Now viewing in totality and taking into account the archaeological evidence of a massive structure just below the disputed structure and evidence of continuity in structural phases from the tenth century onwards up to the construction of the disputed structure along with the yield of stone and decorated bricks as well as mutilated sculpture of divine couple and carved architectural members including foliage patterns, amalaka, kapotapali, doorjamb with semi-circular pilaster, broken octagonal shaft of black schist pillar, locus motif, circular shrines having pranala (waterchut) in the north, fifty pillar bases in association of huge structure, are indicative of remains which are distinctive features found associated with temples of north India.
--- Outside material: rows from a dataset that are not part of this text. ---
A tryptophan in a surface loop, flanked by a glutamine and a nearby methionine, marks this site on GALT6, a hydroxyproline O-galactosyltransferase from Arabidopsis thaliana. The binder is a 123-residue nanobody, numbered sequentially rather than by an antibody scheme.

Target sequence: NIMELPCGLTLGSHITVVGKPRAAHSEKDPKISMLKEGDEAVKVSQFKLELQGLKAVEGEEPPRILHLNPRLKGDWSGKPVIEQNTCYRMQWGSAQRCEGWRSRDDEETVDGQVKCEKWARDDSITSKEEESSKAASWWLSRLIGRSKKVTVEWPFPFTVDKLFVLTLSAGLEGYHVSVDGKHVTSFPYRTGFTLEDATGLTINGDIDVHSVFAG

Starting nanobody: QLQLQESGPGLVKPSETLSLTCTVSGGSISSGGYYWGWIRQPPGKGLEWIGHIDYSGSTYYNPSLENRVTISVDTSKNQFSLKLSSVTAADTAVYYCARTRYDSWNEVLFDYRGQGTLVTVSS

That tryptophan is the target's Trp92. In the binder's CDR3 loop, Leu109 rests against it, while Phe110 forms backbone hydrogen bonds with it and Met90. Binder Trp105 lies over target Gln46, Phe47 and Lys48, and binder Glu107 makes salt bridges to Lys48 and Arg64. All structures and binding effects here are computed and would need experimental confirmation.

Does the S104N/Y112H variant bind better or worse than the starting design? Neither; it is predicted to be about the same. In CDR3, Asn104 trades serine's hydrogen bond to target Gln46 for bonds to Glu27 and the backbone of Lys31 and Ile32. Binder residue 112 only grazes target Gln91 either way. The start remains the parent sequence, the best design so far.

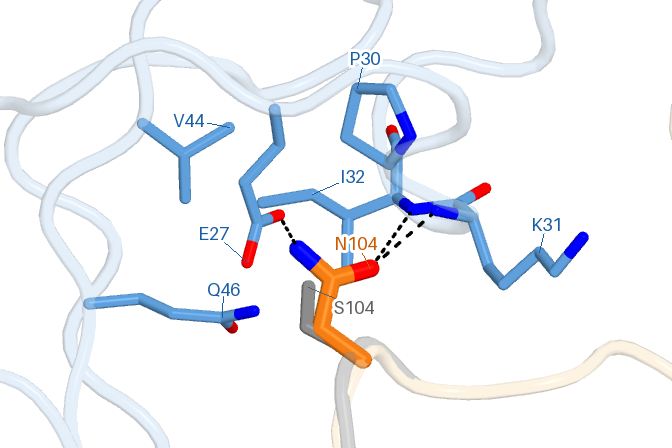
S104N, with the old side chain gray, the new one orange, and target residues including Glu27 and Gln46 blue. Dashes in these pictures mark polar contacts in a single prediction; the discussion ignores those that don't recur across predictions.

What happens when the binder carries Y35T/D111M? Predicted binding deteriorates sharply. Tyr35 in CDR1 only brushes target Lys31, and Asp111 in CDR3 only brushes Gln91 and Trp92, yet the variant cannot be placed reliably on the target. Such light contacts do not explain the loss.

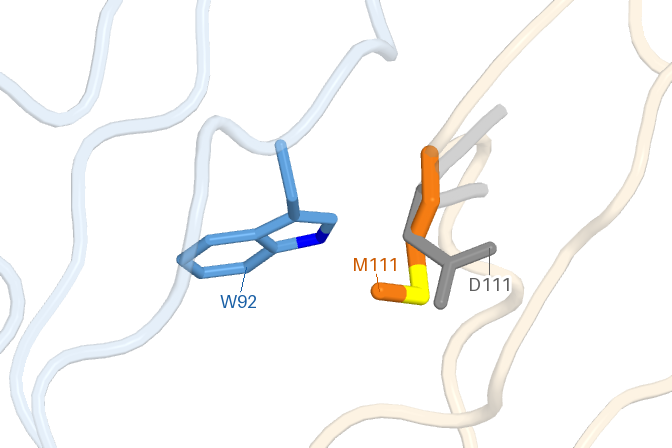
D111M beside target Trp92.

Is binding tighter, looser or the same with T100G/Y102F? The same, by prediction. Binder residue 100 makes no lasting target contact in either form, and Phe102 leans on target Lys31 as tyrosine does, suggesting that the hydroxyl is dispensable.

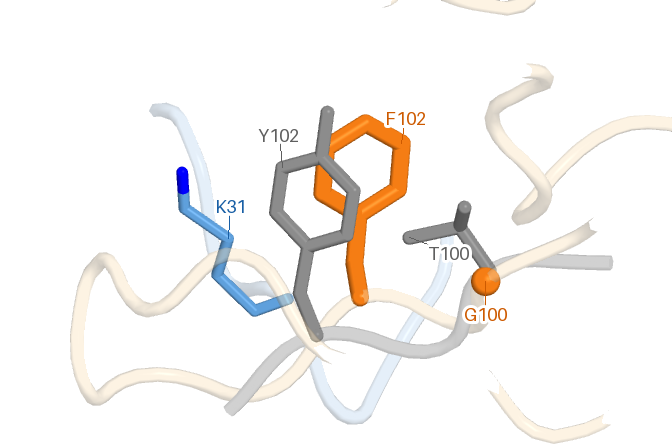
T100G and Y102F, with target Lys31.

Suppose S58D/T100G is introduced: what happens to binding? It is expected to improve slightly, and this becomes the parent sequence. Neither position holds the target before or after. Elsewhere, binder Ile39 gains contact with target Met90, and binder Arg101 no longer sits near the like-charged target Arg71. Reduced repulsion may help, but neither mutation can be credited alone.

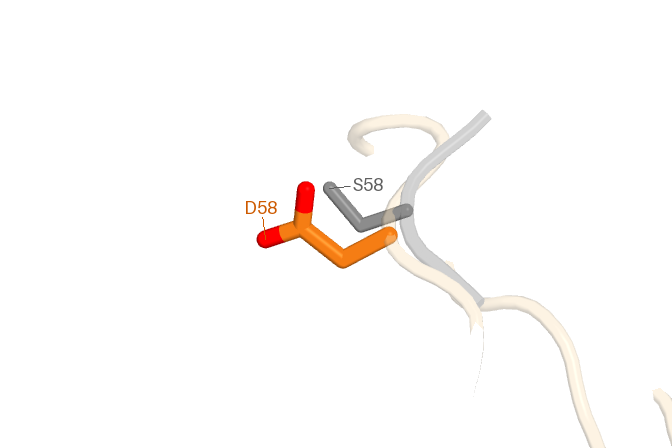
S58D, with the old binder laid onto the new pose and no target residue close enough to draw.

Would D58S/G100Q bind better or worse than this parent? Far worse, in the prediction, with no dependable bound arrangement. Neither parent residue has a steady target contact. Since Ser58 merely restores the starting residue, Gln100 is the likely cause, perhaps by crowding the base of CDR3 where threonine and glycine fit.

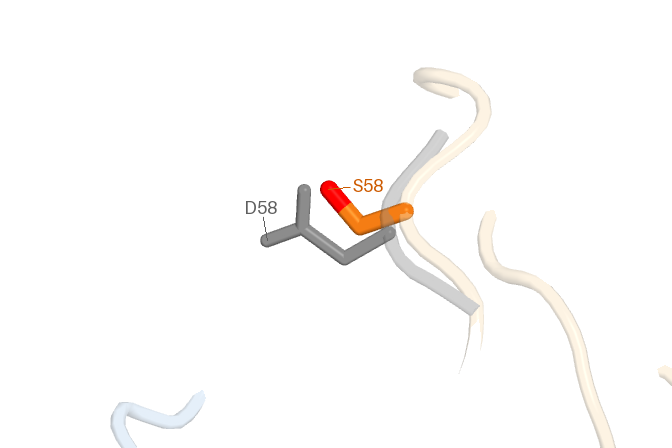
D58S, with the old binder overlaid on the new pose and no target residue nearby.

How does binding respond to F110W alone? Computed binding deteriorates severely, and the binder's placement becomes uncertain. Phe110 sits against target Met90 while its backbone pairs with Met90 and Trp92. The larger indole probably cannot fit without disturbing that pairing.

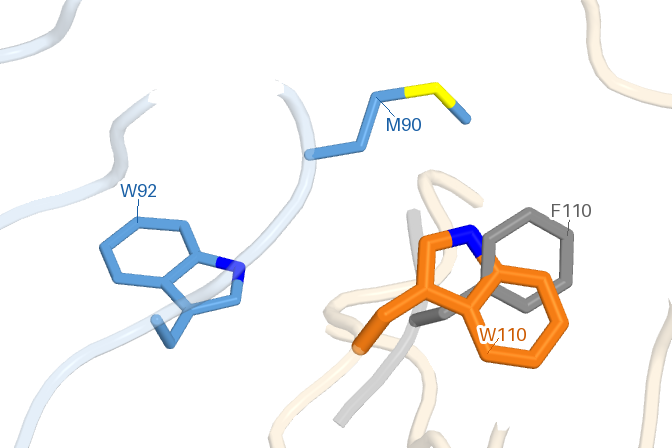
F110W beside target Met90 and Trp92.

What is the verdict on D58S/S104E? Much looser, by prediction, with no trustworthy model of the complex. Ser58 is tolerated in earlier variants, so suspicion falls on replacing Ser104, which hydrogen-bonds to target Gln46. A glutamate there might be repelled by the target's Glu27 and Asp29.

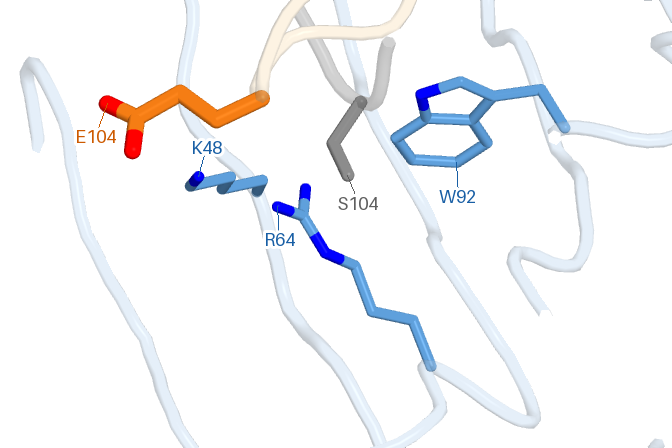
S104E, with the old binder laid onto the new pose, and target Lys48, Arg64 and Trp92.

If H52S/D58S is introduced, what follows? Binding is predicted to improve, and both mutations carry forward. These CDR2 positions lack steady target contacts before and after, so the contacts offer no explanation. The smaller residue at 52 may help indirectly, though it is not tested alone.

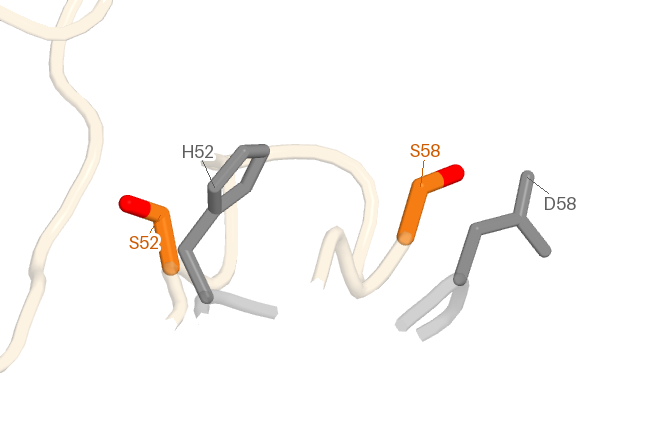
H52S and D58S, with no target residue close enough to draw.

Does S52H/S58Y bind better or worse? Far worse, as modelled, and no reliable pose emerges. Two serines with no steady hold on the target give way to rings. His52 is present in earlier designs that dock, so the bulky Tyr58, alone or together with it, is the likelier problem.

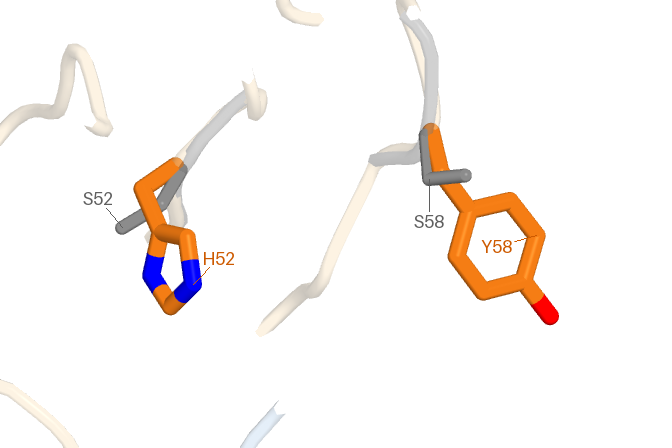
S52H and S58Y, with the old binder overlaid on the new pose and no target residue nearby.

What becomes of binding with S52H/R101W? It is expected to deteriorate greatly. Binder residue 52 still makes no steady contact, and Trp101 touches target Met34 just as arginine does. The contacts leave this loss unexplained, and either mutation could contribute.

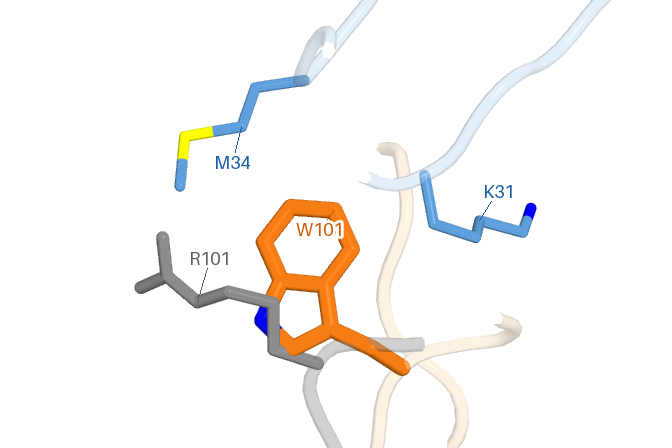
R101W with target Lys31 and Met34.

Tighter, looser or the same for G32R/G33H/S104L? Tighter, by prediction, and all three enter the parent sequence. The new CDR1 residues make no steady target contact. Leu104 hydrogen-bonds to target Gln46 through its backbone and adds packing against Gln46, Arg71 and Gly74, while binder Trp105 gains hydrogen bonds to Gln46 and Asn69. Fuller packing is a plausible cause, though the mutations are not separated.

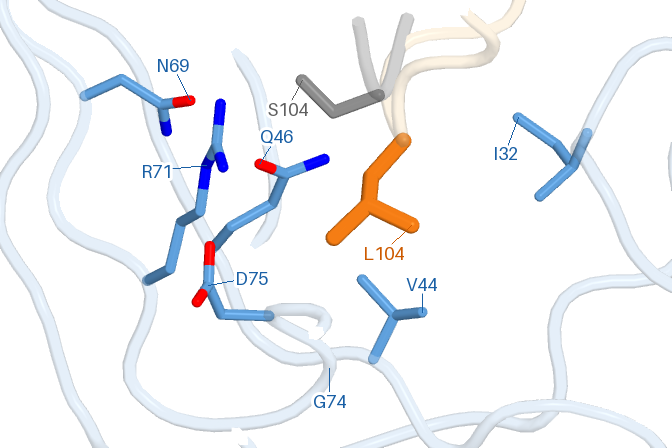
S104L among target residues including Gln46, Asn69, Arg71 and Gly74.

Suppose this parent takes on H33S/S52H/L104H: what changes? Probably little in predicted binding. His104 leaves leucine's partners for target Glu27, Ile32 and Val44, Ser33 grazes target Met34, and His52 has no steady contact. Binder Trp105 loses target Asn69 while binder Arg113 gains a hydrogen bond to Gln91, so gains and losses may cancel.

This assertion of a monumental structure having characteristics of a Hindu temple was usurped by the judges to adjudicate that a temple did exist under the Babri Masjid. The importance of this section can be judged by the fact that it has been cited twice in the Supreme Court judgment (Supreme Court 2019, 524 and 563). It is also this chapter that is generously quoted by the Justice Sudhir Agarwal (Khan, Agarwal, and Sharma 2010, 2442–45) for adjudicating the case in favor of the Hindu parties in 2010. However, as critics have pointed out both in court and in the public sphere, the ASI report suffers from many serious lacunas. It had failed to take into account many elements of the site in the writing of the report (see Gupta 2010; Mani 2010; Varma and Menon 2010; Anwer 2011; Varghese 2018). Both the judgments provide a legal sanction for the construction of the temple over the obliterated mosque, but also for the first time in the history of modern judiciary it provides a legal rationale for the presence of God. And most problematically, it imparts a powerful juridical validation for the destruction of the Babri Masjid (see Supreme Court 2019, 505–99).

The Ayodhya excavation represented a stark and a highly controversial instance of an ASI archaeological excavation—a peculiar product of postcolonial bureaucracy and postcolonial science. Although the Ayodhya excavation was one of the most important excavations in the history of postcolonial India, it was also one of the most disturbingly ineffective excavations ever conducted— as evidenced from the contestations, objections, and criticism, remarkably documented in excruciating details in the judgment of Justice Sudhir Agarwal (Khan, Agarwal, and Sharma 2010, 117–2912). However, for the bureaucratic archaeologists of the ASI, the Ayodhya excavation was only an irritant in its routine work. It impeded their normal customary schedule of managing, excavating, and preserving the rich archaeological heritage of India. They viewed the 1992 demolition as a problem of law and order, while the Ayodhya excavation of 2003 was regarded as an incident of bureaucratic duty exercised under the astonishing pressure of the judiciary.